• **TO DO**: Copy each line below in which the string "overlaid" appears.

• **INPUT FOR THIS TASK**:
▼

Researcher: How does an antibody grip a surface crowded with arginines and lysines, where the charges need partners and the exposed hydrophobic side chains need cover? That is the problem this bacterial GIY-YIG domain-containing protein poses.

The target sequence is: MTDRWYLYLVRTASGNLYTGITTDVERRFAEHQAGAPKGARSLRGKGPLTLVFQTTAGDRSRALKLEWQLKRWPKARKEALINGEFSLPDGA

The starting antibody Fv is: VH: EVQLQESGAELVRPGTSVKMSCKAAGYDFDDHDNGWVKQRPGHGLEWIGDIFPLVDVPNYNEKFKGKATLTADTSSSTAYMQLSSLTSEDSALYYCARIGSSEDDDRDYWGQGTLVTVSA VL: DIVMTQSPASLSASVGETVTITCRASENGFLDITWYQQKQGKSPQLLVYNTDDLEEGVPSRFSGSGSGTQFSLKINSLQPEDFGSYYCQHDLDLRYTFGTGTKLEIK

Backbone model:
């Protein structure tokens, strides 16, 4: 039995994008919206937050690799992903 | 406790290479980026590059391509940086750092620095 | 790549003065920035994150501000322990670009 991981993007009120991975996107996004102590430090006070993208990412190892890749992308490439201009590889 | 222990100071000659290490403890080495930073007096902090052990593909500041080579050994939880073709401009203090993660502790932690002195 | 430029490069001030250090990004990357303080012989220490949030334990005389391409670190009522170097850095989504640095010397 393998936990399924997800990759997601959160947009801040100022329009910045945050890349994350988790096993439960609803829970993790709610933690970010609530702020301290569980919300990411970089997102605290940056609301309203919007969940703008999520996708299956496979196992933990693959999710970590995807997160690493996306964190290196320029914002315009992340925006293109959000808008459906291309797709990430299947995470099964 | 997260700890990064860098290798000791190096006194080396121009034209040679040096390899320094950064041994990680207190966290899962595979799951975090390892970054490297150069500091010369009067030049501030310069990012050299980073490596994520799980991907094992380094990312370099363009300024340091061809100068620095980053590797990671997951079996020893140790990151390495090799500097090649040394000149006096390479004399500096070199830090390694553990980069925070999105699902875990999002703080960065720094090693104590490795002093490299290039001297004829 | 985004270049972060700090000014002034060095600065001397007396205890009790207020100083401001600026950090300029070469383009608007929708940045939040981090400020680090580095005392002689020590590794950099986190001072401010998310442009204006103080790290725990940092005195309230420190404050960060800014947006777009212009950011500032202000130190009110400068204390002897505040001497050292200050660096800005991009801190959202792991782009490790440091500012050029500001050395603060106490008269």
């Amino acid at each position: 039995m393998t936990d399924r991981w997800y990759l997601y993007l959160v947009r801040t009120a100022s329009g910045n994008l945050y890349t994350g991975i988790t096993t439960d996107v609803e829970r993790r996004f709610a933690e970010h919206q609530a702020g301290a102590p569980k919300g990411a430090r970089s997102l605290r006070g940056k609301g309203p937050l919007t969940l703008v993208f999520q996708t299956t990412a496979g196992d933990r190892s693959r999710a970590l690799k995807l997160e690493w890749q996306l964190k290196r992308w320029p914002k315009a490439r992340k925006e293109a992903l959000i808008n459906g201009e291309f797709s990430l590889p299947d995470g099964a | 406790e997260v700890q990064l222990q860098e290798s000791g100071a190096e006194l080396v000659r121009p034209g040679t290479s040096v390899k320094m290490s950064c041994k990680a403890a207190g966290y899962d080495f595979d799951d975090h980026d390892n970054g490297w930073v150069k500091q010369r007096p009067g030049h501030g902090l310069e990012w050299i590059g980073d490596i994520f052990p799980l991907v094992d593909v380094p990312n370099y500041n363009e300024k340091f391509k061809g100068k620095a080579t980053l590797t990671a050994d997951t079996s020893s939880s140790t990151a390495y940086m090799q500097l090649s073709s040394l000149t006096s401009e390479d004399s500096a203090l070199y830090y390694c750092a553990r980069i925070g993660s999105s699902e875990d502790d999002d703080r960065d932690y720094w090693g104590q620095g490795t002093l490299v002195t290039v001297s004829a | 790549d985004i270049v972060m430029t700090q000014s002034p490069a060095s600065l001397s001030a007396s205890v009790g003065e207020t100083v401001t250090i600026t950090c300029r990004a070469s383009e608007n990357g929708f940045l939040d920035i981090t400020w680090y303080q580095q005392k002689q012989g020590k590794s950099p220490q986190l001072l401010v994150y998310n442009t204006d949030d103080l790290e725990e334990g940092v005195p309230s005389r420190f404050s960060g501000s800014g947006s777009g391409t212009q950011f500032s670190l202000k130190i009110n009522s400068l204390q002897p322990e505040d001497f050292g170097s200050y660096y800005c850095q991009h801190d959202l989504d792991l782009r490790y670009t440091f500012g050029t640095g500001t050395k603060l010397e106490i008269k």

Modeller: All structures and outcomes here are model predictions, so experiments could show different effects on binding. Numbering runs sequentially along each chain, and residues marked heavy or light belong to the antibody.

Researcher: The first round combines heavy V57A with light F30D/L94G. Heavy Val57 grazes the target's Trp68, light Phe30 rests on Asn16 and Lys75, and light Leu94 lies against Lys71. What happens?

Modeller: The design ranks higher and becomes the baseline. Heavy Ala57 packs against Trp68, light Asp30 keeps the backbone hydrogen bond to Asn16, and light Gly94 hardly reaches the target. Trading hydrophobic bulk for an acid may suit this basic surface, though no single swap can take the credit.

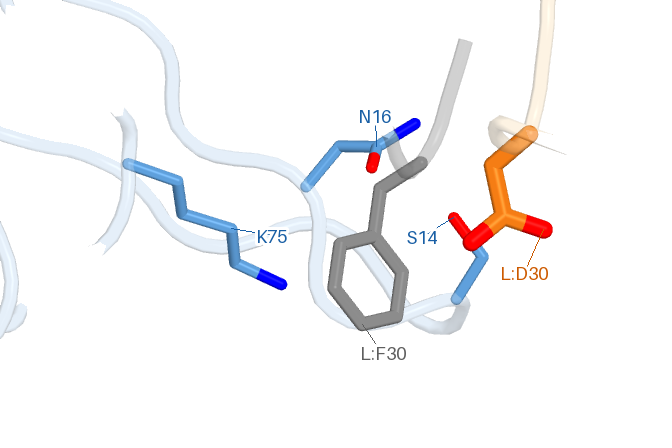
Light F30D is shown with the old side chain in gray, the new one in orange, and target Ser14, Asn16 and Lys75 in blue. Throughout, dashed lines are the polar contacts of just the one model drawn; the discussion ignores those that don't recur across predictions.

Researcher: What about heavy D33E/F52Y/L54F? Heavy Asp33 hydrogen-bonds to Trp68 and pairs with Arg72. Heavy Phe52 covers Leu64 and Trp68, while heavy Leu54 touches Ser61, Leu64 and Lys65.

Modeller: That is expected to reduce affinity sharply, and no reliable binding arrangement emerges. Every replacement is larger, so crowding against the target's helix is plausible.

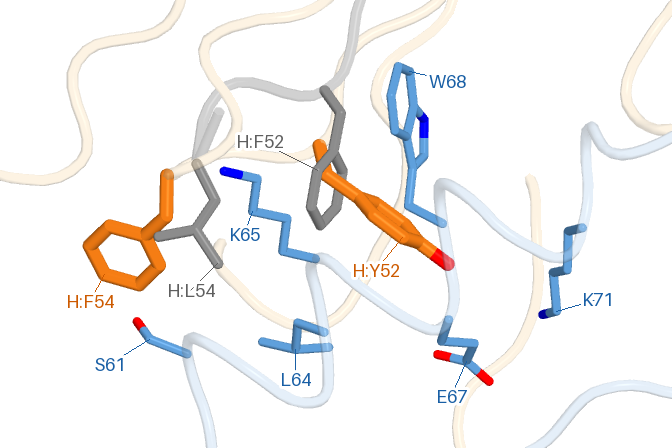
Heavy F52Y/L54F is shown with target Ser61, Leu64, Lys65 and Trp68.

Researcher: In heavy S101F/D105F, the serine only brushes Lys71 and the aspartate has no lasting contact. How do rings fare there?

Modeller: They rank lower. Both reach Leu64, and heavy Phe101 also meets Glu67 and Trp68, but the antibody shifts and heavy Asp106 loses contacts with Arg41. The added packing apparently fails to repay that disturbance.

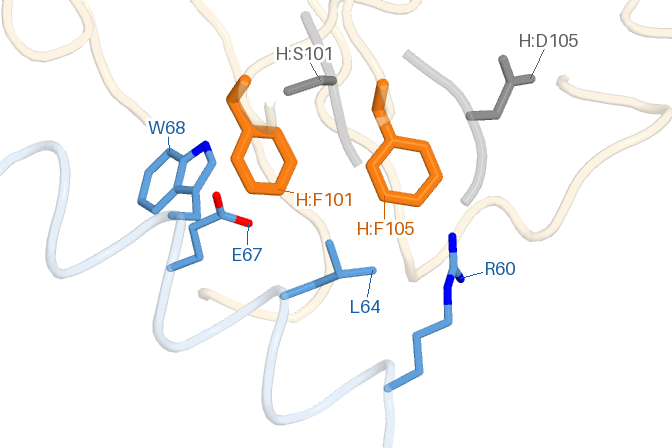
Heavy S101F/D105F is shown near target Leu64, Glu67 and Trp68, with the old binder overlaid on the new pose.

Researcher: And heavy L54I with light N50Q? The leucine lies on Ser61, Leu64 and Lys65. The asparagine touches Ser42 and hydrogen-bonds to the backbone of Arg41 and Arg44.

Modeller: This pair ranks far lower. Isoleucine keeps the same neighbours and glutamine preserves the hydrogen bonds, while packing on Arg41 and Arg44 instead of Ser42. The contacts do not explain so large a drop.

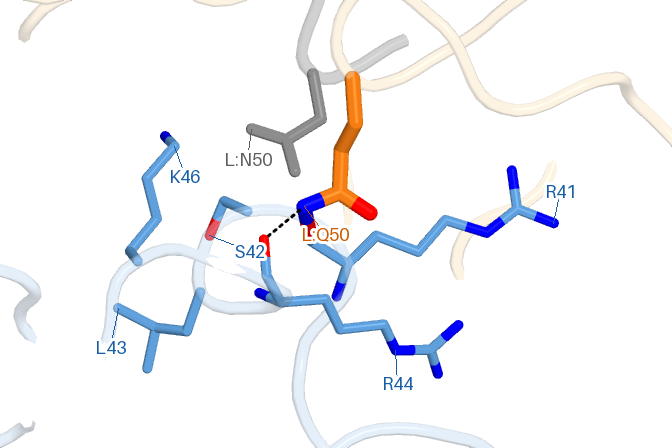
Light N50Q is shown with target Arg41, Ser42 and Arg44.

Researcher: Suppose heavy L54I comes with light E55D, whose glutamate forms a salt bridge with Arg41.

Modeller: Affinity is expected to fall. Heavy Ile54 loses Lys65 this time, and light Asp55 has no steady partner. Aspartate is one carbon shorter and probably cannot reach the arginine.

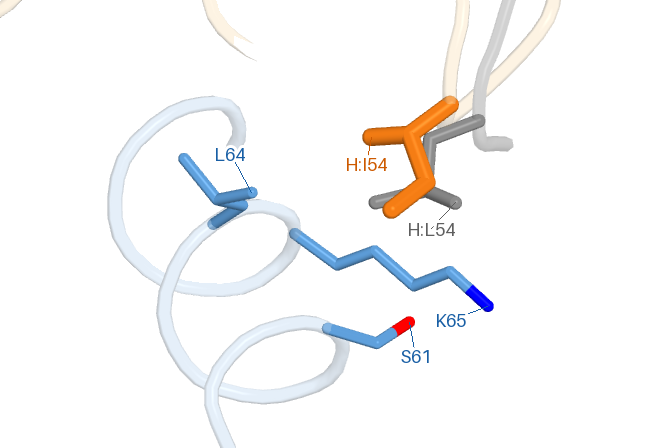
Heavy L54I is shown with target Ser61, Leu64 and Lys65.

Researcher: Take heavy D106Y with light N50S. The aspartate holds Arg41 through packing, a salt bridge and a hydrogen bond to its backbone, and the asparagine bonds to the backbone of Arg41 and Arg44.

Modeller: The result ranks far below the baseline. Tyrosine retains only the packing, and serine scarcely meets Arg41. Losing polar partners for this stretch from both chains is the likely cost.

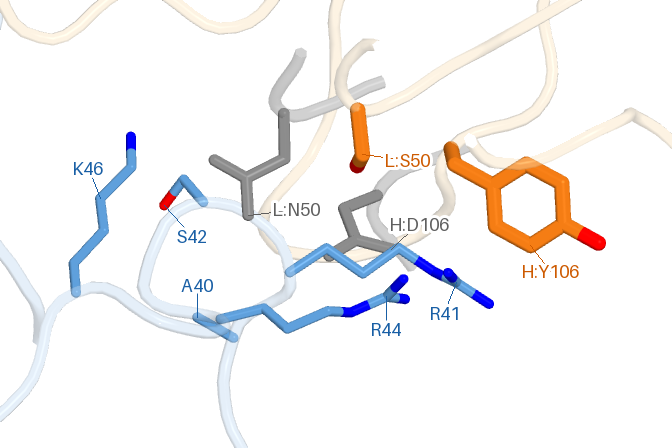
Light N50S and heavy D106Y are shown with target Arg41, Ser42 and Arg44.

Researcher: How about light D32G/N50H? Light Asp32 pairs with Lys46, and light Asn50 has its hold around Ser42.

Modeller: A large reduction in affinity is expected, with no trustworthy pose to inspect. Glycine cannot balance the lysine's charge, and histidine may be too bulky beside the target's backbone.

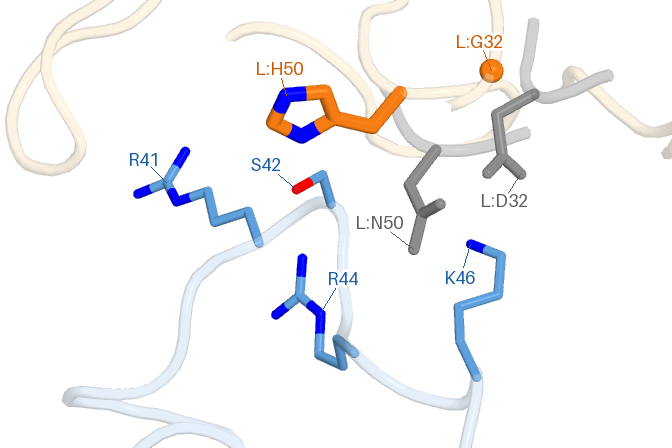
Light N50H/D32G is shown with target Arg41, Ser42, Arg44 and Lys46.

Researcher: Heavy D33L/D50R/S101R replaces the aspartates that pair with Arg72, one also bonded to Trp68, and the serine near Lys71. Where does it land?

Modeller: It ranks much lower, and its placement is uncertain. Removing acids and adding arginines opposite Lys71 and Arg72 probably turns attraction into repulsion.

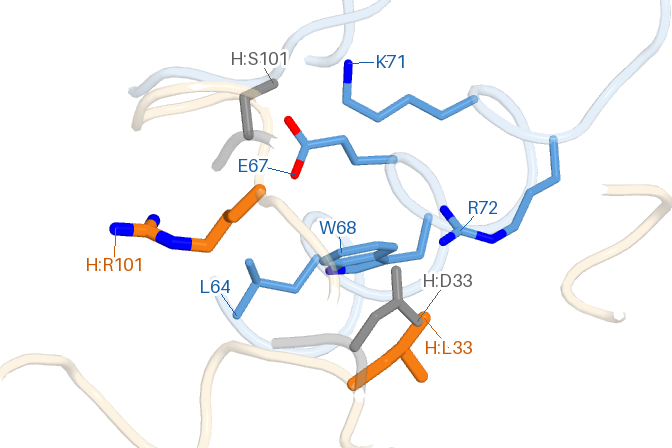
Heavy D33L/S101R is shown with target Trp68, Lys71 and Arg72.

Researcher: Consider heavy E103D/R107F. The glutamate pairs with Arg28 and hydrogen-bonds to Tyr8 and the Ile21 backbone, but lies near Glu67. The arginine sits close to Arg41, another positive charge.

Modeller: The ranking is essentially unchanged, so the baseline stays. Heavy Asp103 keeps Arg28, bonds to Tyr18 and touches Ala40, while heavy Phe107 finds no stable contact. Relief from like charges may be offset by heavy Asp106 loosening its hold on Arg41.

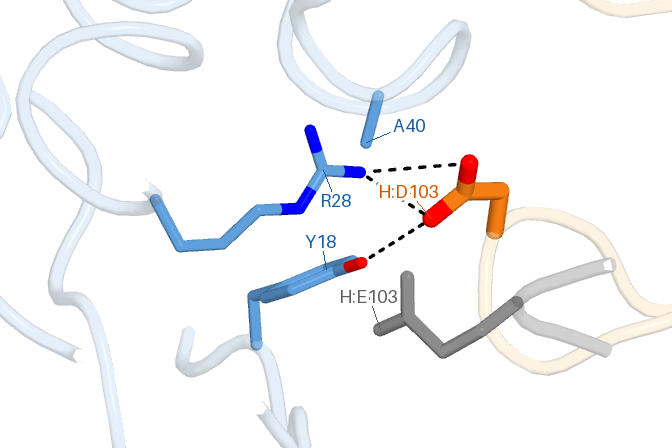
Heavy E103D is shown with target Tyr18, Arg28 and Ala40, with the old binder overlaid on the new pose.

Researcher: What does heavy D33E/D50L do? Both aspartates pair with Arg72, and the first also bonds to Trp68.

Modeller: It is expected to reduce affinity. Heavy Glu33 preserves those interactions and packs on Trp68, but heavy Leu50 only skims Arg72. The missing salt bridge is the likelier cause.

▲

• **RESPONSE AREA**:
Heavy S101F/D105F is shown near target Leu64, Glu67 and Trp68, with the old binder overlaid on the new pose.
Heavy E103D is shown with target Tyr18, Arg28 and Ala40, with the old binder overlaid on the new pose.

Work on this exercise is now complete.